For simplicity, we didn’t consider the effect of air resistance, but in reality, there is and the pendulum eventually stops.
This time, let’s think about more realistic physics and consider the motion of a pendulum that also takes air resistance into account.
In particular, we will consider how long it takes to stop from the energy point of view.

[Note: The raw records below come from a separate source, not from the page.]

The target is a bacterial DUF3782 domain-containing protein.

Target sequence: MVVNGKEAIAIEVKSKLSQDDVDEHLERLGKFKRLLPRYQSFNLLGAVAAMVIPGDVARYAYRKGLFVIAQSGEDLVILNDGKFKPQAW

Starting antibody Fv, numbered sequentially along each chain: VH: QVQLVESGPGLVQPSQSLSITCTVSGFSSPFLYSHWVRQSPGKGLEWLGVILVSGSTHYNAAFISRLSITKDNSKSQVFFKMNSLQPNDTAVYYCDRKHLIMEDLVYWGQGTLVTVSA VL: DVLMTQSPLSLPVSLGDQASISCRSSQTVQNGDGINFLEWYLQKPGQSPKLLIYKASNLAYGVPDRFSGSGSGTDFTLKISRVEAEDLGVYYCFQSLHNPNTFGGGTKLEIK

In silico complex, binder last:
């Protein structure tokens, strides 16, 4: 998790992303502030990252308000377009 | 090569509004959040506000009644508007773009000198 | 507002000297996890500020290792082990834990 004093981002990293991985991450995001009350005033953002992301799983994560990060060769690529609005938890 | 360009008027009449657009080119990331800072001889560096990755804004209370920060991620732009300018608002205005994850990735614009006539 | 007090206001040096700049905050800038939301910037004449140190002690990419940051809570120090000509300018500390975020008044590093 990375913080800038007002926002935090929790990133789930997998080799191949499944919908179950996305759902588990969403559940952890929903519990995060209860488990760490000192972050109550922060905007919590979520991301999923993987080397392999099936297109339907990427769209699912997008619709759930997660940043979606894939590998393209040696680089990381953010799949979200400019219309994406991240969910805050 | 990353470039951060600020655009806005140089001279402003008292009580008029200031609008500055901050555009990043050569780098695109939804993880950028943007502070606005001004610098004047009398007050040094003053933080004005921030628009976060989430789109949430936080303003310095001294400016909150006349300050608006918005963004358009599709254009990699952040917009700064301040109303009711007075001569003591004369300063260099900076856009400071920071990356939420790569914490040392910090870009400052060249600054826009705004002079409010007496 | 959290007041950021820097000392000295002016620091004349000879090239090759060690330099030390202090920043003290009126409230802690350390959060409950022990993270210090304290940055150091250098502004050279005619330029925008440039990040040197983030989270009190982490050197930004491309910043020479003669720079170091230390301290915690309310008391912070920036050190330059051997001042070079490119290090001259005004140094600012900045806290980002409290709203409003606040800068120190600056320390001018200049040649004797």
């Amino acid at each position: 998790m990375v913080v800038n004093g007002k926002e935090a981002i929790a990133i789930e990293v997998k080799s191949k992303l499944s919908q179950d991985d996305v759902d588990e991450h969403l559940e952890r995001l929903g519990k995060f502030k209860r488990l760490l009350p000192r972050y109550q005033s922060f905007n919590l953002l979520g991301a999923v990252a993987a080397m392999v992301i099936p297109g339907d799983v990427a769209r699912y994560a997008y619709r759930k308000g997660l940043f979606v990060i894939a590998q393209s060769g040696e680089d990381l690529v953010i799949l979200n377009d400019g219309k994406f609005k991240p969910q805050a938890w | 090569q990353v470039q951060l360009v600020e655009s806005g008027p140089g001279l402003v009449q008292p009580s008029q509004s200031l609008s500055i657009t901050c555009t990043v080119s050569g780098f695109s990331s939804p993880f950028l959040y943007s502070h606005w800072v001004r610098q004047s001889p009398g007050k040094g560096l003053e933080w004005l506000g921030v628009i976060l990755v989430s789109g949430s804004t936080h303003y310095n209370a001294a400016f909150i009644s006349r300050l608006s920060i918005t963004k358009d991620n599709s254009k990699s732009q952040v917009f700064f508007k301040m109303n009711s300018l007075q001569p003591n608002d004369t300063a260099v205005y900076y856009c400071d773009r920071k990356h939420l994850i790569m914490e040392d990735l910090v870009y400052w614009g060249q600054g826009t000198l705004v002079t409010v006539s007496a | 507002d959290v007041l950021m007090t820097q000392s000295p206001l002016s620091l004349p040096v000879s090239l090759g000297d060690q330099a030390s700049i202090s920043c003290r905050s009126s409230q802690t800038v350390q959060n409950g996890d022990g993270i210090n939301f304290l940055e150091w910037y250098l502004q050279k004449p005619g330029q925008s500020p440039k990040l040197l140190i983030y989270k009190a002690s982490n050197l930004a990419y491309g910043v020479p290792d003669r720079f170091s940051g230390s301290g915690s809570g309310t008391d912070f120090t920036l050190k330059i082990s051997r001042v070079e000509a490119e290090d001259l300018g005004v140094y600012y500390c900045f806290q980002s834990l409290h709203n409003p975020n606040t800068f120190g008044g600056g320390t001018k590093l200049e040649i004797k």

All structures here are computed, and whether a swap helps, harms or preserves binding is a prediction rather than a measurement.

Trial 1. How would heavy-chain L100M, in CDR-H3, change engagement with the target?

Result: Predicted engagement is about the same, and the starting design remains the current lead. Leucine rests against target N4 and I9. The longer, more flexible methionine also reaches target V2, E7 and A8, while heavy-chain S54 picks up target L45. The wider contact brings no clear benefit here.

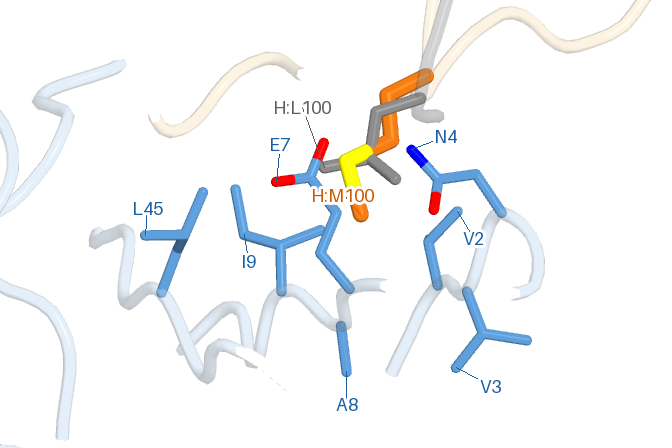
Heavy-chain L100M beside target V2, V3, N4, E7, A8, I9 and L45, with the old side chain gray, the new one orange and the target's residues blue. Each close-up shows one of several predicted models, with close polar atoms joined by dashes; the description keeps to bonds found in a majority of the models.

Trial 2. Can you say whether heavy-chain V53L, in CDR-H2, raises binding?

There are also some articles about physics in high school, so please enjoy them!

## The equation of motion

Let’s consider a pendulum with mass $$m$$, length $$l$$, gravitational acceleration $$g$$, tension $$T$$, resistance proportional to the velocity $$mb{\bf v}$$ ($${\bf v}$$ is the velocity).

The equation of motion is

\begin{eqnarray} m\ddot{{\bf r}} = m{\bf g}-mb{\bf v}+{\bf T} \end{eqnarray}\)

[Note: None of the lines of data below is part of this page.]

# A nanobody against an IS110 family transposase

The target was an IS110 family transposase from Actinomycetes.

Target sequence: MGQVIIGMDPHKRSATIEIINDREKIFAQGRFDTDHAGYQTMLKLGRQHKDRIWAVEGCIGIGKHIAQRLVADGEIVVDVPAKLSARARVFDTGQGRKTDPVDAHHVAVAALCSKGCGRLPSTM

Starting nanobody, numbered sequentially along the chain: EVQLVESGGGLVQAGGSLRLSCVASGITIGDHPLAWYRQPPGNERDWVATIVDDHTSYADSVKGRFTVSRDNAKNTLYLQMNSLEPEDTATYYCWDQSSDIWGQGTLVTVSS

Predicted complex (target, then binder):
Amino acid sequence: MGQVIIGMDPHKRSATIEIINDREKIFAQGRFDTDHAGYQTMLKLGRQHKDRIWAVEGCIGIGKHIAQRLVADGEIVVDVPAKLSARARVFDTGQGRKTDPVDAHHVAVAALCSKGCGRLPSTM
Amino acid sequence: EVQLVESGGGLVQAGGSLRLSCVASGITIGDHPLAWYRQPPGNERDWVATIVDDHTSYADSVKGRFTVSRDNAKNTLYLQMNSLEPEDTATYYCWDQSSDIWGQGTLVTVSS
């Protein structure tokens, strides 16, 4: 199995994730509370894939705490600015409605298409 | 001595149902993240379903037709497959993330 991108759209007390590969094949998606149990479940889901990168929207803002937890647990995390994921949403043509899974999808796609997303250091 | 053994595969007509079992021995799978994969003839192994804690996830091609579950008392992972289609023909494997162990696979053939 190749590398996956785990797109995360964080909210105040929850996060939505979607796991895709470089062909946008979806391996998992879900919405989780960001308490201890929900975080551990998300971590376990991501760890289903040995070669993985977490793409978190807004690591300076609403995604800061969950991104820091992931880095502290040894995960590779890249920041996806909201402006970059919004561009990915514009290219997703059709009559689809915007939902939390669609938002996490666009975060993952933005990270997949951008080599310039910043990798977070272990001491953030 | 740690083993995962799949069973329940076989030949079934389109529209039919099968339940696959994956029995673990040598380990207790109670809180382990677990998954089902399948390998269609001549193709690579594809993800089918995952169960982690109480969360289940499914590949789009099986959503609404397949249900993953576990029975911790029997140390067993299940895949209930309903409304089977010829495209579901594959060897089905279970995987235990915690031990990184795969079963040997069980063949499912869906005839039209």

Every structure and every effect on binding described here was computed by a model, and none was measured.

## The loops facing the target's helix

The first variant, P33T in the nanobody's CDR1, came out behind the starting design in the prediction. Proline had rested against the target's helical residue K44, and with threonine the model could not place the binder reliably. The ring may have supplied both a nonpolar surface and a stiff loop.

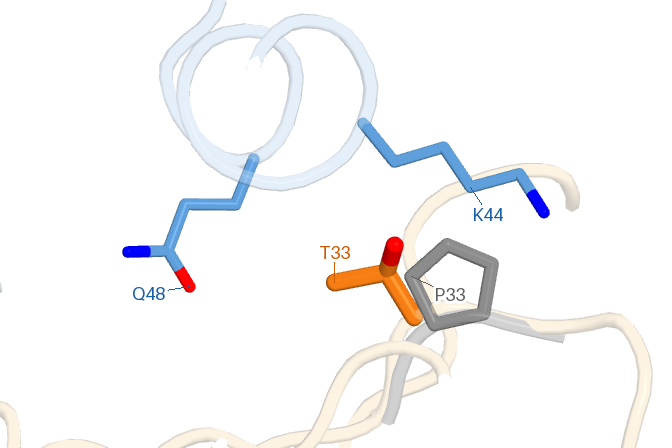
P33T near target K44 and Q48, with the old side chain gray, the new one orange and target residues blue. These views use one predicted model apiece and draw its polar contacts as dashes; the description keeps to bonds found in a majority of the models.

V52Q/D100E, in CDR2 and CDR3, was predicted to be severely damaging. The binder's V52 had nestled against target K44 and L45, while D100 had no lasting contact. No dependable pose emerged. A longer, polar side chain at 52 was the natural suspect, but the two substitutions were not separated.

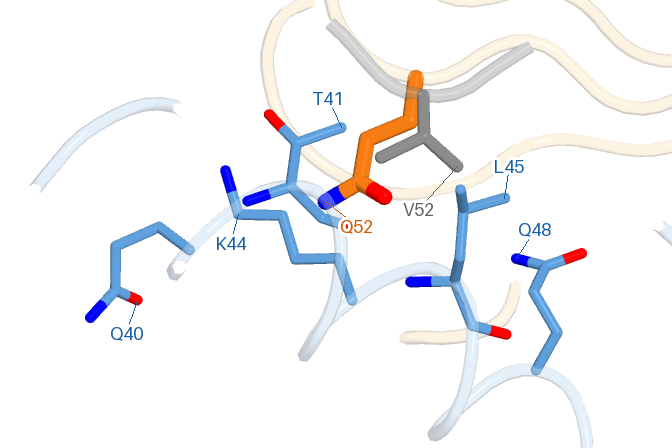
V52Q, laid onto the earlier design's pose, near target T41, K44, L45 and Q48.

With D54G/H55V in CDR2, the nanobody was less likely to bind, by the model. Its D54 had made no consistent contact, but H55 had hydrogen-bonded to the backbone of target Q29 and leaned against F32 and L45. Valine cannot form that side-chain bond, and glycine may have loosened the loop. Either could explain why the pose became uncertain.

with $${\bf r}$$ the position vector.

## Energy dissipation by air resistance

To derive the energy equation, taking the inner product of the equation of motion and $$\dot{\bf r}$$,

$$\begin{eqnarray} m\ddot{{\bf r}}\cdot\dot{\bf r} = m{\bf g}\cdot\dot{\bf r}-mb{\bf v}\cdot\dot{\bf r}+{\bf T}\cdot\dot{\bf r} \end{eqnarray}$$

The motion of a pendulum is part of a circular motion, the velocity vector and the tension vector are orthogonal as the above figure shows.
That is, $${\bf T}\cdot\dot{\bf r} = 0$$.
Also, from

$$\begin{eqnarray} \frac{{\rm d}}{{\rm d}t}\frac{1}{2}m\dot{\bf r}^2 &=& m\ddot{{\bf r}}\cdot\dot{\bf r} \\ \frac{{\rm d}}{{\rm d}t}m{\bf g}\cdot{\bf r} &=& m{\bf g}\cdot\dot{\bf r} \end{eqnarray}$$

we get

$$\begin{eqnarray} \frac{{\rm d}}{{\rm d}t}\left(\frac{1}{2}m{\bf v}^{2}-m{\bf g}\cdot{\bf r}\right) = -mb{\bf v}^{2}. \end{eqnarray}$$

The left hand side represents the time derivative of the mechanical energy, so this can be seen as the equation for energy dissipation.

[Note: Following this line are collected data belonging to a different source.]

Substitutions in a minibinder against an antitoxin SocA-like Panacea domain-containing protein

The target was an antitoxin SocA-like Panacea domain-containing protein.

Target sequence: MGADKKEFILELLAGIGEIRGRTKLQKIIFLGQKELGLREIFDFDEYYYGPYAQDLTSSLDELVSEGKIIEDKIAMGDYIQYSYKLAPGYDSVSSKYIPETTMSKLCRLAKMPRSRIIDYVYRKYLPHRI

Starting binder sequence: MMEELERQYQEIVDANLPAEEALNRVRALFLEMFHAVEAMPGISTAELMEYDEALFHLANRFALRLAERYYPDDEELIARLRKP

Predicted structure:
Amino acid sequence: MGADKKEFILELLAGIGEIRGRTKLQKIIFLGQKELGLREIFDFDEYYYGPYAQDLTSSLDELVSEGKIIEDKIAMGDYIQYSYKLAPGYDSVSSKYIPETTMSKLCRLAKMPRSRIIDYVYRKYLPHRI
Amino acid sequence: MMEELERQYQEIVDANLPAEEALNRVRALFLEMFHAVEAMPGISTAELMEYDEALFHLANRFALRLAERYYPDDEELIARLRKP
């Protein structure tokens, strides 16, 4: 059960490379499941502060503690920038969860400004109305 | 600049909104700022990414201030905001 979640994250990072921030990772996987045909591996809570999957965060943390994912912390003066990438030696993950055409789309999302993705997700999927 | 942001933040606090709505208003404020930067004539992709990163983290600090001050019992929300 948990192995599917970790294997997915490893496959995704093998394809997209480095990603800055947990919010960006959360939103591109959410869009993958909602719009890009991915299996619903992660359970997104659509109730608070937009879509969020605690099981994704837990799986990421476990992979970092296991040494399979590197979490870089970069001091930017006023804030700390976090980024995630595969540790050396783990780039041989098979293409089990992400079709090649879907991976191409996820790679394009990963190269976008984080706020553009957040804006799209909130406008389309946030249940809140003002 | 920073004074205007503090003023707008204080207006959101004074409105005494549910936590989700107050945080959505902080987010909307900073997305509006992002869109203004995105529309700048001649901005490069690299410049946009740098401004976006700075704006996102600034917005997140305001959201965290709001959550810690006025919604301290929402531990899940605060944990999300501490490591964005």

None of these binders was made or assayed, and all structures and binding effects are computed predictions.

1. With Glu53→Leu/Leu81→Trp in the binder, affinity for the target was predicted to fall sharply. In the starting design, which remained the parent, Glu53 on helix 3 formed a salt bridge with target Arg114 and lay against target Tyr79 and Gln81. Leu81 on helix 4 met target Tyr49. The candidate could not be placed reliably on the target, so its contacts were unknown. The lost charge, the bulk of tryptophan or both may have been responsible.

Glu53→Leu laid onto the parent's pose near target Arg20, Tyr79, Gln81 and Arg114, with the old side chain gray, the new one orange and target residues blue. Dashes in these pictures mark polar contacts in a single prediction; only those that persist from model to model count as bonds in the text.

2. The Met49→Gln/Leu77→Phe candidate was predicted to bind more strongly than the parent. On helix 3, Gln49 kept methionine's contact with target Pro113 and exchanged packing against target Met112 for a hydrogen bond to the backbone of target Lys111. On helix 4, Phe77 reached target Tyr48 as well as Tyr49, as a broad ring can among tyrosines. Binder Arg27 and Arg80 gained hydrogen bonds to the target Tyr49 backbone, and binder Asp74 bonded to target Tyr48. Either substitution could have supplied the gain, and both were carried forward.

Putting $$\tau$$ as the stopping time of the pendulum,

$$\begin{eqnarray} \left|\frac{1}{2}m{\bf v}^{2}-m{\bf g}\cdot{\bf r}\right|_{t = 0} = -\int_{0}^{\tau}mb{\bf v}^{2}{\rm d}t. \end{eqnarray}$$

If we set the initial angle of the pendulum $$\theta_{0}$$,

$$\begin{eqnarray} mgl\left(1-\cos\theta_{0}\right) = -\int_{0}^{\tau}mb{\bf v}^{2}{\rm d}t \end{eqnarray}$$

## Summary

Now, that’s all what I wanted to write.

This time, I introduced a way to think about a pendulum with air resistance.